Sunday, February 7, 2016

Week 3: Blinky LED Kit

Jumping off our Breadboard post, we jump into soldering a TNM Circuit, or 'Blinky' Board as our teacher has dubbed it. With this project, we'll be doing the opposite of a breadboard; A breadboard is a solderless tool used to experiment with circuits as you can put in and take out wires and capacitors to experiment with making a 'circuit' of some kind, and now we move to creating a permantnet connection on a circuit board

Soldering is a process in which two or more items (usually metal) are joined together by melting and putting a filler metal (solder) into the joint, the filler metal having a lower melting point than the adjoining metal.

A soldering iron is a tool with a nib at the end small enough to solder small points on circuit boards and is the most important tool in your arsenal dealing with small circuit boards.

For an understanding on how to solder, check out my post on Soldering Basics, or click the link to some videos and guides to help you if you're a first timer with a soldering iron:

This tool must be taken care especially  because overtime, the metal begins to corrode as it heats up and oxidizes the air, and become brittle or lose it's point.
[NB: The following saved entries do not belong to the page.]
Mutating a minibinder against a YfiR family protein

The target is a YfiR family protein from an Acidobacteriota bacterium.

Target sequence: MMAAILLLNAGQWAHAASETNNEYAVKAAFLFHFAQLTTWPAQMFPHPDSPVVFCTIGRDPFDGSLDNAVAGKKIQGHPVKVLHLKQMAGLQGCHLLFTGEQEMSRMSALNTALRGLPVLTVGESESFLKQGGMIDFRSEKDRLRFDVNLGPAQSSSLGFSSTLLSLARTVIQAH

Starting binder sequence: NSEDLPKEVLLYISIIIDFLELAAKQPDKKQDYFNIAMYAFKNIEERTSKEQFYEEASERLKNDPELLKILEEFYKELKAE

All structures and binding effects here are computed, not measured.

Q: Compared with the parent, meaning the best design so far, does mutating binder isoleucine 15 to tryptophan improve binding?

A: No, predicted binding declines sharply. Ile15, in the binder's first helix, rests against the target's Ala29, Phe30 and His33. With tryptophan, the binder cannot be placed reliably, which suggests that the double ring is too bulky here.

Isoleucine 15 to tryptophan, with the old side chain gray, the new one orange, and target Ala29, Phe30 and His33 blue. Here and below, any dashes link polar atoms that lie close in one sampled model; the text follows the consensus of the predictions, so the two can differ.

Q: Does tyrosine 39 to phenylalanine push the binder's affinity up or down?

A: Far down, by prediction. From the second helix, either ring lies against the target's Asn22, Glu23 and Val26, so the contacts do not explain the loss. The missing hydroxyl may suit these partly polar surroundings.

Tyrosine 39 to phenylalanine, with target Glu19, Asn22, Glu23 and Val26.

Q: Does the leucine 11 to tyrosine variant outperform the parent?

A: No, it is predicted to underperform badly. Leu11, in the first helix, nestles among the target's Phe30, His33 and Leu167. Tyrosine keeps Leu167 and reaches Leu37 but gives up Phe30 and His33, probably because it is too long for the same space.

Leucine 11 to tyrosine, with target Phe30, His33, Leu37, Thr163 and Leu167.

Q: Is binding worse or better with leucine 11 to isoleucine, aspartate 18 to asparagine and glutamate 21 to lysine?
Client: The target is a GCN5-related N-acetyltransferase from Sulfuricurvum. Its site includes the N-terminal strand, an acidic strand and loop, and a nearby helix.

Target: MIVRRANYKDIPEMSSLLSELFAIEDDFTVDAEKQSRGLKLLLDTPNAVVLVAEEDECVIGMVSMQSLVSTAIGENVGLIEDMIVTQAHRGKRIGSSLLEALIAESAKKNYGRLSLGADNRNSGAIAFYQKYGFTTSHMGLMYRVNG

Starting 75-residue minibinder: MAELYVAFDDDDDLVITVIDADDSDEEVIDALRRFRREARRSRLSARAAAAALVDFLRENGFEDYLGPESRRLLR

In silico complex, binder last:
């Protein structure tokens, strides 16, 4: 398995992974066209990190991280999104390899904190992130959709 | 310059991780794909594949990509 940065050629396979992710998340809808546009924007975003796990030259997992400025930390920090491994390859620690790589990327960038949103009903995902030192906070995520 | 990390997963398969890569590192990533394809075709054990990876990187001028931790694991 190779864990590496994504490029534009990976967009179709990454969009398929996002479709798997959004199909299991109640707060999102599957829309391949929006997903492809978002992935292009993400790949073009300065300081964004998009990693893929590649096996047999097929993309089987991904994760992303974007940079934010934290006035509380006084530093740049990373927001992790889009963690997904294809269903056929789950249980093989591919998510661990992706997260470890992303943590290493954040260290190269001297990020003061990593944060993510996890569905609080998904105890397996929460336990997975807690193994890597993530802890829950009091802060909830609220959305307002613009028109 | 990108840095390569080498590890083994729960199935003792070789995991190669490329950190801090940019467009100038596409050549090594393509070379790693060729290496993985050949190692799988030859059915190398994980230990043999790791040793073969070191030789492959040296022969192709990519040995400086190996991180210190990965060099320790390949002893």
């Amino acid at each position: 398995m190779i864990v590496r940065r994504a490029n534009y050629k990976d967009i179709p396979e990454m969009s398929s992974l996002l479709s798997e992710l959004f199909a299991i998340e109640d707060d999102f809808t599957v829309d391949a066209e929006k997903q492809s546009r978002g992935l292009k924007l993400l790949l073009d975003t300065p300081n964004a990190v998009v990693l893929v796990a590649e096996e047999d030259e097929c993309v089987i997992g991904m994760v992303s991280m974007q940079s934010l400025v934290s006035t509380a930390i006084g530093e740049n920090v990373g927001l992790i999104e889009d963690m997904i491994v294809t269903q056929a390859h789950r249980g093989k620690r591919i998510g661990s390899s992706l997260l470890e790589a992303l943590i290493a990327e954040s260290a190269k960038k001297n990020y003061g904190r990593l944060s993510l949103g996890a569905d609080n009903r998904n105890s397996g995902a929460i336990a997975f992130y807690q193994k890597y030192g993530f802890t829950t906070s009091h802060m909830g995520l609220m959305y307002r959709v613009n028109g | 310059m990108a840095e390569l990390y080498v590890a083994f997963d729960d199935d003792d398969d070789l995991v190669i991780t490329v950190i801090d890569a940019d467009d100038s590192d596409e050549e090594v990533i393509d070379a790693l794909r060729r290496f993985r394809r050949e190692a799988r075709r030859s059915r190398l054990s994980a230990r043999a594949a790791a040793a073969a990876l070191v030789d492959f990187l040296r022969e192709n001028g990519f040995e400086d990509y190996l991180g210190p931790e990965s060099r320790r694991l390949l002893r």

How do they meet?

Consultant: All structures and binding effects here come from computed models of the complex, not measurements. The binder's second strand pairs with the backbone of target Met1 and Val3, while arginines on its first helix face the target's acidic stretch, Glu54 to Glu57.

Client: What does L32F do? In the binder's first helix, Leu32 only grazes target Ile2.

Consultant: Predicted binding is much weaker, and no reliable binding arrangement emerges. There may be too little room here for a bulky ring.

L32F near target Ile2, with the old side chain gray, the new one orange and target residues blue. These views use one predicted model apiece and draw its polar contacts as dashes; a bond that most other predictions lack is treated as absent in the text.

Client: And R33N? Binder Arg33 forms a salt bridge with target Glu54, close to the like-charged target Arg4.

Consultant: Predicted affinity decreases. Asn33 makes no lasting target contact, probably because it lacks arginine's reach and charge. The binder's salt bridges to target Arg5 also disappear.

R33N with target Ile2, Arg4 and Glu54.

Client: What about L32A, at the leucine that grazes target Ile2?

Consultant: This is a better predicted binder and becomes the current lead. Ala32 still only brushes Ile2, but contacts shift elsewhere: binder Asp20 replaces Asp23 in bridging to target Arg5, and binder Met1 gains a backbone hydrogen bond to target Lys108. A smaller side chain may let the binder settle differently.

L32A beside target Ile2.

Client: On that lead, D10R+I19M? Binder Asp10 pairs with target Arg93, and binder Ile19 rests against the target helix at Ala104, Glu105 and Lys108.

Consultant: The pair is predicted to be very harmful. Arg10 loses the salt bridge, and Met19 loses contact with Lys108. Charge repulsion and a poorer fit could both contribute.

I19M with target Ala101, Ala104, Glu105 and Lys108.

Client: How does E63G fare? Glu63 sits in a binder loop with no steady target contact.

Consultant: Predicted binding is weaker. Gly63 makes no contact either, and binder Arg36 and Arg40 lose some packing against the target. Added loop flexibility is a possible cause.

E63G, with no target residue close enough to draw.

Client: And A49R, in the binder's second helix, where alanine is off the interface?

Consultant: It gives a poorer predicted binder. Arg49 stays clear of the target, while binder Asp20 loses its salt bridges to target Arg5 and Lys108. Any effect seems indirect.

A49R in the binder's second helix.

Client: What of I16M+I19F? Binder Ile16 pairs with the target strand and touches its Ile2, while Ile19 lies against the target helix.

On thing you can do to protect the tip is to leave a bit of solder on the tip before unplugging/turning it off so it protects the metal as it cools down.

Making a Blinky LED Circuit:

Basically you'll need the same competences as you did in the Solderless Breadboard, but instead of the breadboard, you'll need the small PCB board that came with the bag kit. (Not pictured: 9 Volt battery)

The diagrams with symbols shows how your connections work within the circuit, while the last diagram is how they connect visually on a breadboard. The circuit board we used actually showed how to do it via the top diagrams, and had symbols to let us know where to slide our components through.

Follow your instructions on how to place your components, and pay very close attention to your positive and negative legs on your components connections. Long= +/ Short= -

(Me soldering... Like a Pro!)

I'd suggest soldering on your smaller components, like your ICC chip and resistors first, but slide in your lights as well so you have a room for them as their holes are really close to where your resisters sit. Also, bend the wires through the holes so your board components aren't moving around as you solder.

(Bottom View)

(Bottom View)

When sliding in the resistors, you don't have to worry so much about polarity as they help reduce current flow and make sure that your circuit doesn't overheat and cause a short circuit


Slide in your LED lights, and Capacitor, but be very careful in placing them in the right slot because if the legs are in the wrong direction, they will not work. The flat side of the LED lights, the negative side, must be placed accordingly in that they face one way on the board according to which resistor they're over. The capacitor is more simple in that there are symbols to follow on the board itself. Then finally you add your battery connection wire and you're done.

(Business in front...)

(Party in the back!)

Snip and haircut!

And there you have your own Blinky LED Circuit board.